Journal: remember that part of the book where it says that you may do your 180s and GAL and H might not notice.... Well, that's me right now. H doesn't seem to care at all where I am, who I'm with or what I'm doing. Doesn't ask, doesn't care. I got home last night around 8:00 (his night to pick up the kids with our new schedule). Unusual for me to go out mid week - didn't ask, didn't care. Did chat with me a little about his work day and some of the problems at work (funny how changing wife out doesn't make the world a better, brighter place). At any rate, I was a little distant and may have rushed him to leave a little. Kinda hard to be around him these days. I need to figure out a way to be both lovingly detached and still the "better" option to OW. Ugh, why should I have to compete with this woman (note, wrote fat pig, deleted it and wrote woman). At any rate, thought it would be good for me to face my fears so here goes:

Fear #1 being alone. Solution- make more single friends, spend more time with friends that I have and family.
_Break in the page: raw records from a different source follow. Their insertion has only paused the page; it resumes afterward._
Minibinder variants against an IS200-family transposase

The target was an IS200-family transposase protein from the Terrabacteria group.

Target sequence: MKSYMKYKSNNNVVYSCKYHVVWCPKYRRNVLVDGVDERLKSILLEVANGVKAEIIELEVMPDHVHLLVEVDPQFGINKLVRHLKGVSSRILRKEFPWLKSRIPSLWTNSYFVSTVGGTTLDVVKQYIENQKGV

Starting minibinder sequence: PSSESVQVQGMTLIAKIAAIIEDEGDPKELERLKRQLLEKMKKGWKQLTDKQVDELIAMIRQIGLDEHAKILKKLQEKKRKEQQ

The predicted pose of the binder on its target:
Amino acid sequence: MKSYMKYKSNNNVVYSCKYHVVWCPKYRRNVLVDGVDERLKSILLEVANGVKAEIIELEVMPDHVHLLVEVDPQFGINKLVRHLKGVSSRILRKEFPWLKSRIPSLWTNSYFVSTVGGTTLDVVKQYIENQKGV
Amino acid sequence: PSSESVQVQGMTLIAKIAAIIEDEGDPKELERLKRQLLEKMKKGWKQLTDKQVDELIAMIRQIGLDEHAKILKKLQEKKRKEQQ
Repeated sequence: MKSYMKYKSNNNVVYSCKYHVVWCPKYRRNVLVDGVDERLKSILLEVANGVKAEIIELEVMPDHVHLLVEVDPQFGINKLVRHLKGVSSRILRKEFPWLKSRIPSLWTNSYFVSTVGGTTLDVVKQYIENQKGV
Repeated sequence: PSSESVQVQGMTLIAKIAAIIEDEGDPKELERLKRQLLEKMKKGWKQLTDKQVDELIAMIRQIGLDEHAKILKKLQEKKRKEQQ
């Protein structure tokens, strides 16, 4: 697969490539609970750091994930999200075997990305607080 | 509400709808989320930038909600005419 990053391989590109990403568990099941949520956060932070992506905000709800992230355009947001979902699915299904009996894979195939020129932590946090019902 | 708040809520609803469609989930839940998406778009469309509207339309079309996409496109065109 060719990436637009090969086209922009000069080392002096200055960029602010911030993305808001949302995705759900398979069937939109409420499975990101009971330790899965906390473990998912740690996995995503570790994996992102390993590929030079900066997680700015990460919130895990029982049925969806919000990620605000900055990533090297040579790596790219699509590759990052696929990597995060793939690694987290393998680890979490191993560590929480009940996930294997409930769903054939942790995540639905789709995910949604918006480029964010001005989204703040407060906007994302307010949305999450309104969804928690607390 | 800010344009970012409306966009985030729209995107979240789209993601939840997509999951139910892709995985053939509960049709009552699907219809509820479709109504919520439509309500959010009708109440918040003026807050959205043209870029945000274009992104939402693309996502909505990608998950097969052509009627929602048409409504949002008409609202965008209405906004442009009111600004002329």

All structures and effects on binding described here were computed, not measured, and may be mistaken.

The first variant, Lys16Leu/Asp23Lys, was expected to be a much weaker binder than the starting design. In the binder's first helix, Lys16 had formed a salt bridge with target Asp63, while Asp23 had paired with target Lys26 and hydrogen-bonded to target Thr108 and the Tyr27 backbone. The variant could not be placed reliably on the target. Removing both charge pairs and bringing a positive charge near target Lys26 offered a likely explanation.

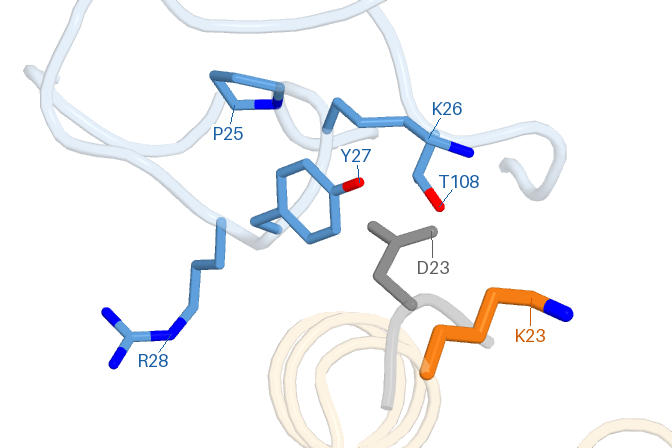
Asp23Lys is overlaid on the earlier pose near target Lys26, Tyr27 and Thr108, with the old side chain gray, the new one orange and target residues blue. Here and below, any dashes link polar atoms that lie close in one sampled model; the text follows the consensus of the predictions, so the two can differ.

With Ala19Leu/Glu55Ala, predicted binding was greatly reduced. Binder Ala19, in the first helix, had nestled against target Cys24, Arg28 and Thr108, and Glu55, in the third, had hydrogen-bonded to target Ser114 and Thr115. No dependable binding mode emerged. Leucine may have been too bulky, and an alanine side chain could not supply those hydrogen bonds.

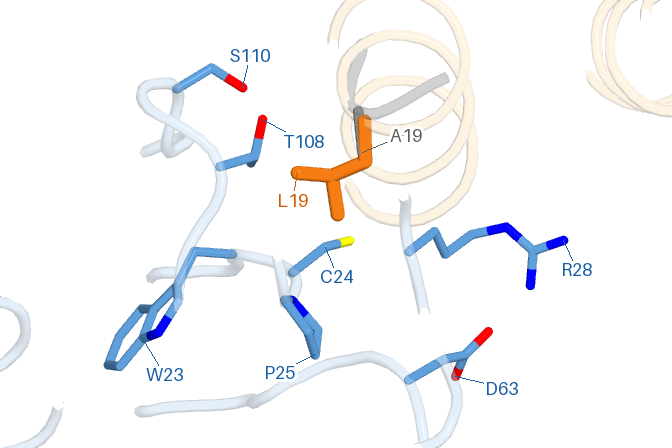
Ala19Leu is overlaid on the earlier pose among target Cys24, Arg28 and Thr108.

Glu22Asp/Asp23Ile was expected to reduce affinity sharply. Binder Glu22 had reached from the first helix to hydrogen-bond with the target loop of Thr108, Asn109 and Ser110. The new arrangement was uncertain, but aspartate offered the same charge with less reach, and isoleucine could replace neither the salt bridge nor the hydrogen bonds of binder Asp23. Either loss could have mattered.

Fear #2 Finances. Solution -realize that you live at the income you make. I was "poor" before, put H through college on one income, I can live at whatever income I bring in with or without him.

Fear #3 Lifestyle. Never wanted to have "step" families or deal with blended family issues. Solution - tough, get over it and realize that life is too short to worry about how love is shared between people.

Fear #4 Culture, I am 1/2 Mexican , H is 100% Mexican and I feel that without him we will miss out on part of our culture. Solution - Speak Spanish with girls every night and seek out Hispanic cultural events.

Fear #5 Dying alone ... I've always had a fear that I would die young, partly b/c my grandmother died at 58. Solution - Why worry about things that you have no control over.

Ok, that's it for now. H takes girls over night Saturday. Ha, he was mentioning to me that he was trying to come up with things to do but wasn't sure. I just nodded thinking (yeah, I do that every day buddy). He said he wasn't sure he wanted to take them to the pool, "you know, because it's just me". I couldn't help myself, I said. "Yep, I know, I do it all the time". Any rate. I'll keep DBing, if nothing else, for myself and my sanity.


HIW
M 35
H 37
D 5, D 2
Married 1996
Dating 1992
Met 1988
EA/PA started March 2009
Bomb 6/16/2009
Separated 6/23/2009

"Once you choose hope, anything's possible."